We talk about "tools" and "technology" fixes; one example: we still
have mysterious sources of SPAM, no?  Don't we have a mail spec that
allows one to trace the origin of an email address being "sold" or
"leaked"?  Yes, we certainly have had that for ages - super duper
simple "tech" fix for an end user....how many times have your friends
and/or family members used it?  Heck, how many online providers even
allow for such email addresses? - why would they want to protect the
user's address if it will bite them in the ass later on???

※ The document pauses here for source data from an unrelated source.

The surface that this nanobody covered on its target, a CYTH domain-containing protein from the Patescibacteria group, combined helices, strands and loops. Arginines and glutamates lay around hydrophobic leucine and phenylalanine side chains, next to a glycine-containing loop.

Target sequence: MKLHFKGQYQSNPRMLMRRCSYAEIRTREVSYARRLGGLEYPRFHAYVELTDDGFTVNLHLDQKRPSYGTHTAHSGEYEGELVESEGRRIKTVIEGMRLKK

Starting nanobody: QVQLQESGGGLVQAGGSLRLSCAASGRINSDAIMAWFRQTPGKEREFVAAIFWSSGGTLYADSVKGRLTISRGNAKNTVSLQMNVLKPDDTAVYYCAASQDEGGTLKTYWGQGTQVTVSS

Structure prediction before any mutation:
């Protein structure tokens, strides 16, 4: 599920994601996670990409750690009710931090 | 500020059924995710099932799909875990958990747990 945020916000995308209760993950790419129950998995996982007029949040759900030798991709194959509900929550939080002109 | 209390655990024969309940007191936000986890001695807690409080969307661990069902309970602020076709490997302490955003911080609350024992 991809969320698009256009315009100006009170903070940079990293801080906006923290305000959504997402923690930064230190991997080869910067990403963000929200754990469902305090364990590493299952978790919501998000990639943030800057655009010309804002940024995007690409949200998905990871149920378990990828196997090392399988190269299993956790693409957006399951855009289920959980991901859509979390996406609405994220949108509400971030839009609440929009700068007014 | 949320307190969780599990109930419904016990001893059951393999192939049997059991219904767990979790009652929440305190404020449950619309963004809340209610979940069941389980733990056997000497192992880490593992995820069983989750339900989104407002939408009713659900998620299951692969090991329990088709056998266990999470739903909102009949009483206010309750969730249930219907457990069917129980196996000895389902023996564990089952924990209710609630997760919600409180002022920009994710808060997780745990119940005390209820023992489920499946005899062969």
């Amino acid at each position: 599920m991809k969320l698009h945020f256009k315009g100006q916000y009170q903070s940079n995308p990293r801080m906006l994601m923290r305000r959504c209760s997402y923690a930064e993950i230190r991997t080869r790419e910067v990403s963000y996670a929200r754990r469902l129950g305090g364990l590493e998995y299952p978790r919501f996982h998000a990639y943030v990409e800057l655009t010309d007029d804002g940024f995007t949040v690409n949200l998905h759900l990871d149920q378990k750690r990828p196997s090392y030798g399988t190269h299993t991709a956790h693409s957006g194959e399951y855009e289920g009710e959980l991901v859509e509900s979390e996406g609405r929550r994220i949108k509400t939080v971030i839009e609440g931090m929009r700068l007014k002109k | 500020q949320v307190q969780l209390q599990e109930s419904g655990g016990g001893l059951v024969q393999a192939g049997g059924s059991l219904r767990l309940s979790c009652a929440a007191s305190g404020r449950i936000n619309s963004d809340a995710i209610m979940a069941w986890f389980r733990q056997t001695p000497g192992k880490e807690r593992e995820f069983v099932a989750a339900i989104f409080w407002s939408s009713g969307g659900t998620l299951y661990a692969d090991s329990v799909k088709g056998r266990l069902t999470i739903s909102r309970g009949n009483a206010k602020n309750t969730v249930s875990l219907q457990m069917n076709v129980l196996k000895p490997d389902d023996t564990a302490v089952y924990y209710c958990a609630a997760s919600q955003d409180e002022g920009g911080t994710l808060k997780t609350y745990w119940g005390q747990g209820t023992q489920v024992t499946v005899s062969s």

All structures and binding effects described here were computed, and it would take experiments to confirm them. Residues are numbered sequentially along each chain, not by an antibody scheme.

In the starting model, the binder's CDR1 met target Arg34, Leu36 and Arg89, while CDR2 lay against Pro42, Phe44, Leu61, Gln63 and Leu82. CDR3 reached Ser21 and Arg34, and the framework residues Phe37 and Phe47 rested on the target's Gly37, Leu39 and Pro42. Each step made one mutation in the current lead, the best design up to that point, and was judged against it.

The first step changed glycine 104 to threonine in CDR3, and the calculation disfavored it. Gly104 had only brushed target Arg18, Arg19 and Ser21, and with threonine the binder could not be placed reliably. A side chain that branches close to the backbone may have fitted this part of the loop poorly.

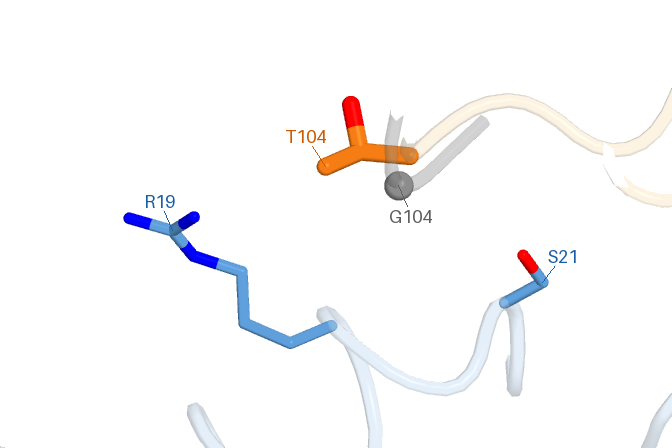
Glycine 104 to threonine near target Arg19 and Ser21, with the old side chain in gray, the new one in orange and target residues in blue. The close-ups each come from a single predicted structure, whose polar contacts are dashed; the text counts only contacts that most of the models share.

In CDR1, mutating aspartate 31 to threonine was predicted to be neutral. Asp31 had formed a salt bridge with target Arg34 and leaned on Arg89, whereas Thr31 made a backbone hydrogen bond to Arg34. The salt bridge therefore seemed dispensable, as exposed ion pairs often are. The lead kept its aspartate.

How many non-tech users read the fine print?  Of course, I barely read
the fine print when I crack open a bottle of soda, but at least I know
what I'm getting into.

I am not saying things will never change, I'm just saying the vast
majority of the internet, which is now a business, doesn't entirely
care.  Users at large are not demanding it; they might want someone
else (ie the service provider they are using) to make changes -
somehow, sometime, but they will not walk away if the provider does
nothing.

Signed,
Mr Negativity

> Can't find them ATM, but this is a great spot to see useful articles on
> the topic, including a lot of stuff on the changes in people's thinking
> recently:
>
> https://twitter.com/liberationtech
>
> And LibTech's list is a central place for discussions around this stuff
> today.
>
> (hi again Jan!)
>
>>
>>>
>>>> Factors of authentication, keys used, additional encryption added,
>>>> office or home Tor, pgp/gpg....
>>>
>>> Nothing new.
>>>
>>
>> same here, i think being a practical paranoid has prepped me for this
>> inevitable day where it's known that telecomunications is an inherently
>> unsafe communication medium.  as is anything that requires 3rd party trust.
>
> Very much the case for me also.  But I am convinced more of our 'tools'
> will start accounting for the 'new world' and I'm keeping tabs on that.
>
> Thanks for being relevant Pete.  I shifted this thread for a reason.